##Preamble##
We’re working on forum customization features, and are looking for feedback on the TOS and especially our plans for User Content (Contributions) Licensing. What follows is a series of 5 posts discussing the details (seperated for easier reading and replying/quoting.)
For the record, IAMAL, no one on the team is a lawyer - there has been no overall review of these documents by a lawyer (except as noted by Wordpress - as explained below…)

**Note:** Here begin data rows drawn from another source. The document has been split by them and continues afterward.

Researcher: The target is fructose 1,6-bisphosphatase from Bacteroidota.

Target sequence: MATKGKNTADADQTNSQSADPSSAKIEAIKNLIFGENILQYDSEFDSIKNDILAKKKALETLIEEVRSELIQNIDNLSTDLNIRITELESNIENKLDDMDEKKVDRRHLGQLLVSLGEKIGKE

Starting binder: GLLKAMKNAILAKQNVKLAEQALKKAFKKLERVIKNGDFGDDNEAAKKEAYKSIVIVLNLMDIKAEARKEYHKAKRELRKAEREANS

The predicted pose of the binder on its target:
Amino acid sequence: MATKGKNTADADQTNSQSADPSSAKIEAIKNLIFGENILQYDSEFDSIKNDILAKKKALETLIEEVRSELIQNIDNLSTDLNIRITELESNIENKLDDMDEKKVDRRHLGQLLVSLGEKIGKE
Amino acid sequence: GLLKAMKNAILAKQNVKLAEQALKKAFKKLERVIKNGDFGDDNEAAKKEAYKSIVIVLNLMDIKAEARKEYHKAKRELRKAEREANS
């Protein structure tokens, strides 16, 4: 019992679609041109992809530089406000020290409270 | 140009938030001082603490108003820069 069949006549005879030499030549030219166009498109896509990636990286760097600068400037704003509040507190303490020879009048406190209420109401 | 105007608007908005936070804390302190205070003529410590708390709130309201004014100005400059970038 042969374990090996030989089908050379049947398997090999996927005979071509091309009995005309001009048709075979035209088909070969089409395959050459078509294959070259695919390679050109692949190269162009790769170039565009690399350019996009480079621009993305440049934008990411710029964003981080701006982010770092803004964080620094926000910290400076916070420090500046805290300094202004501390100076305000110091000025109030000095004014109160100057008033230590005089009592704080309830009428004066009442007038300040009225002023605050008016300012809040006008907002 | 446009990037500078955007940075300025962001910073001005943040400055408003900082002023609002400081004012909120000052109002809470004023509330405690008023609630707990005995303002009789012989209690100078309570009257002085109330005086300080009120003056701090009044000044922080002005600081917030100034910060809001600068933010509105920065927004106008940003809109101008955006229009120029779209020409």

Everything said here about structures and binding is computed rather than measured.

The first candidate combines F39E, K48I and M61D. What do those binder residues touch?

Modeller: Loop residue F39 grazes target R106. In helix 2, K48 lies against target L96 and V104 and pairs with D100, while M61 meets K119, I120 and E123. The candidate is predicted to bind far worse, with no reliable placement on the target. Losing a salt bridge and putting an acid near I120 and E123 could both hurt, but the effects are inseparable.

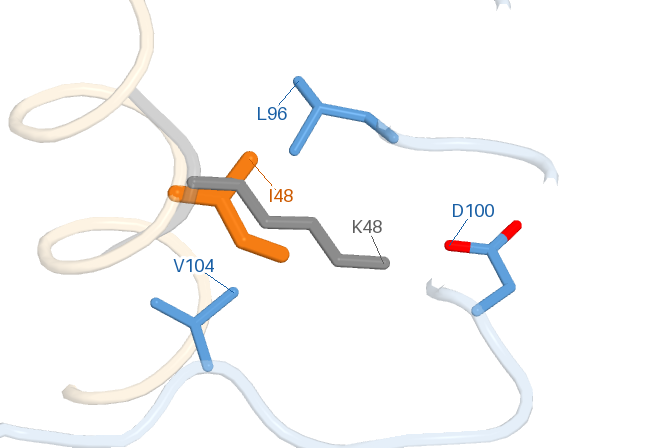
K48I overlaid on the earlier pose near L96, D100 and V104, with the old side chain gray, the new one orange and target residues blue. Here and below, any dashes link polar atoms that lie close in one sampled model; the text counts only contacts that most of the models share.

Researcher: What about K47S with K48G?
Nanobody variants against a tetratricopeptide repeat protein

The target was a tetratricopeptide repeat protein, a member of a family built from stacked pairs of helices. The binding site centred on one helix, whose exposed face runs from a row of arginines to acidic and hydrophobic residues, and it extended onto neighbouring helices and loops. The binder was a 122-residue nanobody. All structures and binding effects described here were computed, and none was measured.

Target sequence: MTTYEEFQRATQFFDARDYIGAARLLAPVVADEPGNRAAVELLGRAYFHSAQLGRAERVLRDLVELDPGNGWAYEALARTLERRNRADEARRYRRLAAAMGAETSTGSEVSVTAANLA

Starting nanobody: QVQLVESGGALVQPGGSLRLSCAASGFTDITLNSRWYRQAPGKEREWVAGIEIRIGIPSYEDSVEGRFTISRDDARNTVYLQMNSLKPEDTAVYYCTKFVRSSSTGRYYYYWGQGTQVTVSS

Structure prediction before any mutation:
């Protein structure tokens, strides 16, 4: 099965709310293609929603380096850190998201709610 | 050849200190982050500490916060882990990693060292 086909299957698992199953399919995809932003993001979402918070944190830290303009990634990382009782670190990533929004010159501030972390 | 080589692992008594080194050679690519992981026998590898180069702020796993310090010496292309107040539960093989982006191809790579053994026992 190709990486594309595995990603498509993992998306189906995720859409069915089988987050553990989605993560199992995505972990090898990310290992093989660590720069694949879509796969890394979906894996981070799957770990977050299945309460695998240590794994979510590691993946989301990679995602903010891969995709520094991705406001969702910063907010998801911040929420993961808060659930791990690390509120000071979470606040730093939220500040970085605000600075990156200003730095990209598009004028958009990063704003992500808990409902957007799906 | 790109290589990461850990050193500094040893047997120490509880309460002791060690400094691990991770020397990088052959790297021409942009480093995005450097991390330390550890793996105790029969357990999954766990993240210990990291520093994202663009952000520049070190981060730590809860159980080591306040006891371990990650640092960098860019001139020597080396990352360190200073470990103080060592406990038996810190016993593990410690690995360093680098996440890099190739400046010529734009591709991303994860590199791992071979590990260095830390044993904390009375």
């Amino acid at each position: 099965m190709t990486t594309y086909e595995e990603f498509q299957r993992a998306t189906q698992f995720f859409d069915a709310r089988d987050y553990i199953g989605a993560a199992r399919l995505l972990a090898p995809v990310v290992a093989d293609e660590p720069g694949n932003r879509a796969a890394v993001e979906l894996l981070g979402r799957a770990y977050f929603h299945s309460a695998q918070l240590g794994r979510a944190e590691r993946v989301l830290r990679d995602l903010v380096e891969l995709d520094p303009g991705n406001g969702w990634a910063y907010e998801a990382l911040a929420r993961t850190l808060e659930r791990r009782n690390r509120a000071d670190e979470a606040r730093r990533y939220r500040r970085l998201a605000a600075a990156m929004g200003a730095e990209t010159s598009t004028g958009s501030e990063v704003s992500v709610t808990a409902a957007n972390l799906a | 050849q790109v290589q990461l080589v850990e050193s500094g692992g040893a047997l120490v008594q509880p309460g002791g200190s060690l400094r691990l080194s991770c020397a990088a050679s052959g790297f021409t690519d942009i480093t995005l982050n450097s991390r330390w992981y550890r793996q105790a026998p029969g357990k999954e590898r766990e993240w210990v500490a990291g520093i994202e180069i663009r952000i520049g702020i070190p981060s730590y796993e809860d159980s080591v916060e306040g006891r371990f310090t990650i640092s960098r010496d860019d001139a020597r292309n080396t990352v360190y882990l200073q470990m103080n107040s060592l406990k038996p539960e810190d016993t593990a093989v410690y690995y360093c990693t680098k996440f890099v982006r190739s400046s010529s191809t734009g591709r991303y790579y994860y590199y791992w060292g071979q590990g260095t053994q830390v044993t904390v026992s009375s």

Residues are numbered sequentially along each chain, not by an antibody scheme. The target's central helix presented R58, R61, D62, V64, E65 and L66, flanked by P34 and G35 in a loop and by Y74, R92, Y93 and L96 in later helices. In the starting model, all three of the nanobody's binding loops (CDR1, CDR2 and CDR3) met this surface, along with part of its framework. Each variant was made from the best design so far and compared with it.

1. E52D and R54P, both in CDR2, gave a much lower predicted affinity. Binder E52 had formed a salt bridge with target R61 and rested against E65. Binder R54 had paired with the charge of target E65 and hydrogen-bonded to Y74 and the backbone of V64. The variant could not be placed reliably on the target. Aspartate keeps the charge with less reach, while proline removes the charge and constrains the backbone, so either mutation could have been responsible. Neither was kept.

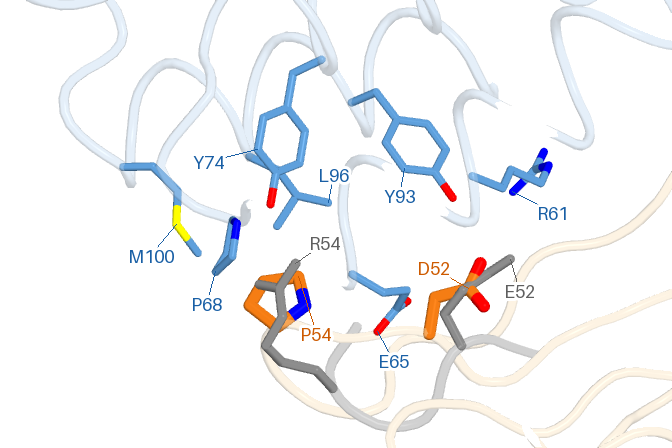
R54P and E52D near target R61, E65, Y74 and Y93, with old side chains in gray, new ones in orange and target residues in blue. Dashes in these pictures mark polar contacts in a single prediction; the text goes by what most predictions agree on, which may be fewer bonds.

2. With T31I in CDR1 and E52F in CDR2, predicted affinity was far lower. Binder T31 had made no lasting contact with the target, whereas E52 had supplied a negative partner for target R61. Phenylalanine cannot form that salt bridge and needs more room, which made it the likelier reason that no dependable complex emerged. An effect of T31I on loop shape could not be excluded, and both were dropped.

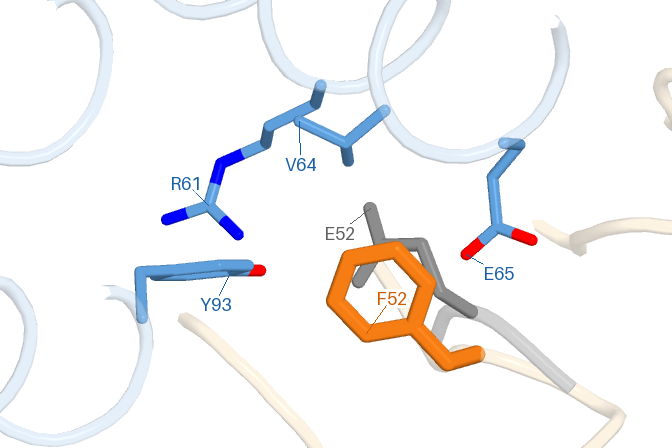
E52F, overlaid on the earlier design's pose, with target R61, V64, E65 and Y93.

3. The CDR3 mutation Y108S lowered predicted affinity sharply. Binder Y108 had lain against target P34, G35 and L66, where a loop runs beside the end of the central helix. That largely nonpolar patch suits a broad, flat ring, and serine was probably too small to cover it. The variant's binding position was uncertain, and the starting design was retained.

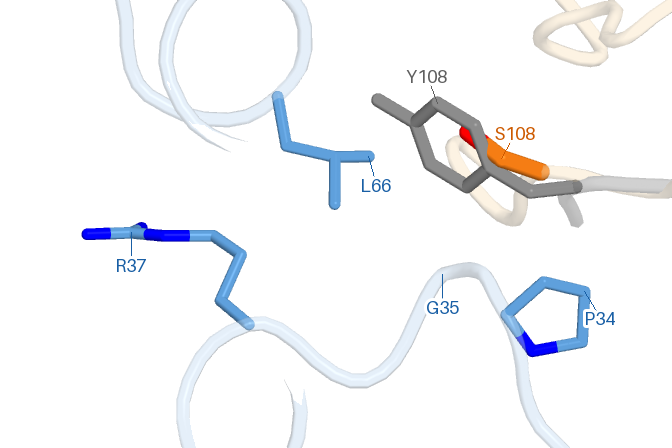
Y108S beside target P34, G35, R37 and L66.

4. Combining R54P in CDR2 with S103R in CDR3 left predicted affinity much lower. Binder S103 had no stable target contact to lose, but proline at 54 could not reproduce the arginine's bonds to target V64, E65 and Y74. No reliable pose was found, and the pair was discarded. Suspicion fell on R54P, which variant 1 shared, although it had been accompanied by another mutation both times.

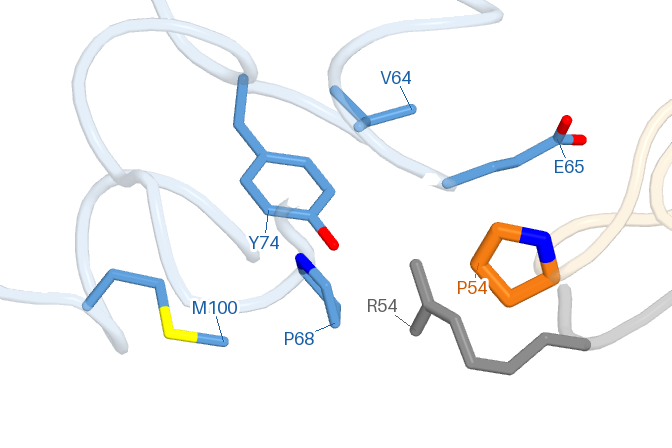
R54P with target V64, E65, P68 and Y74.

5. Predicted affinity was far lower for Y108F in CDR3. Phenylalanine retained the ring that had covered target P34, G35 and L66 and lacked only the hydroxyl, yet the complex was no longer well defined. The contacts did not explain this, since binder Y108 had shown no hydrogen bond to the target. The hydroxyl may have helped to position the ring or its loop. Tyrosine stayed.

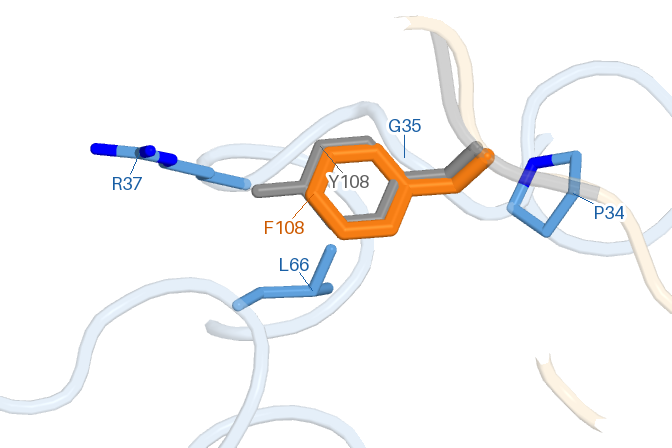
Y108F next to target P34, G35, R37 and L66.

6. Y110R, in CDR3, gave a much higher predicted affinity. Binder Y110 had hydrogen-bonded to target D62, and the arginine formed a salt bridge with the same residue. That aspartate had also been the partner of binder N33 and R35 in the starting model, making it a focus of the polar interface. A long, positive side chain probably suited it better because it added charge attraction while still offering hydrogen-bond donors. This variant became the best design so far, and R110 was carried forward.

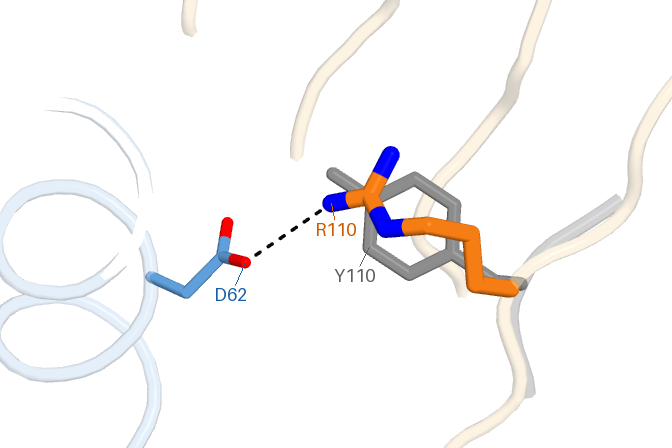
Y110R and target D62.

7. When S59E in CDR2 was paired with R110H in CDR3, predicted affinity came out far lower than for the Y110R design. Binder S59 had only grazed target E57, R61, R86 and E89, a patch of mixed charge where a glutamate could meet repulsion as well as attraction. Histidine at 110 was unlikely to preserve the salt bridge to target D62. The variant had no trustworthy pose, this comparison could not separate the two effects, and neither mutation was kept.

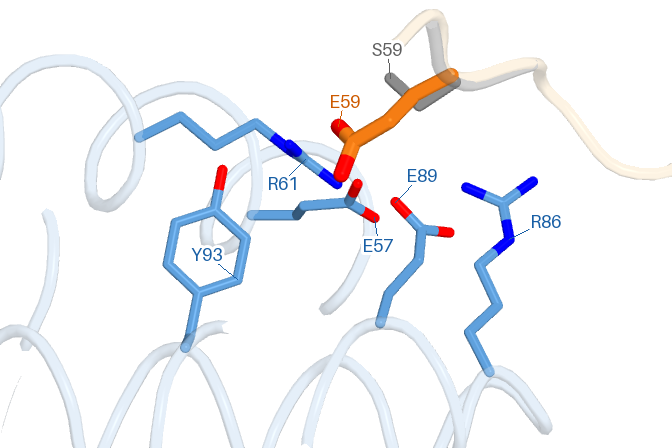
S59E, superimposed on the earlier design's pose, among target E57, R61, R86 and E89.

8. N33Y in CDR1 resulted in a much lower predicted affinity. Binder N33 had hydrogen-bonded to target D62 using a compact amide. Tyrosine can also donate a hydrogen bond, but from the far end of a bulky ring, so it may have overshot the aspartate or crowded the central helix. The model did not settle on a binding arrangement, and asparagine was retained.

##What is typically common in TOS/TOU documents?##
Looking at existing forums, the a surprising amount of trivial variability in appeared in many TOS documents - and most of that appeared to to me to be the result of lawyers having to justify the billable hours to produce a precisely customized document, not for any significant difference. (I’ve asked lawyers about this, and it is common practice to just lift a tangentially related firms TOS and massage it…) The main difference between some documents was the exact composition of a list like this:
YOU HEREBY GRANT THE PROBOARDS PARTIES A PERPETUAL, FULLY PAID-UP, WORLDWIDE, SUBLICENSABLE, IRREVOCABLE, ASSIGNABLE LICENSE TO COPY, DISTRIBUTE, TRANSMIT, PUBLICLY DISPLAY OR PERFORM, EDIT, TRANSLATE, REFORMAT AND OTHERWISE USE USER CONTENT IN CONNECTION WITH THE OPERATION OF THE WEBSITE, SERVICES OR ANY OTHER SIMILAR OR RELATED BUSINESS, IN ANY MEDIUM NOW EXISTING OR LATER DEVISED, INCLUDING WITHOUT LIMITATION IN ADVERTISING AND PUBLICITY.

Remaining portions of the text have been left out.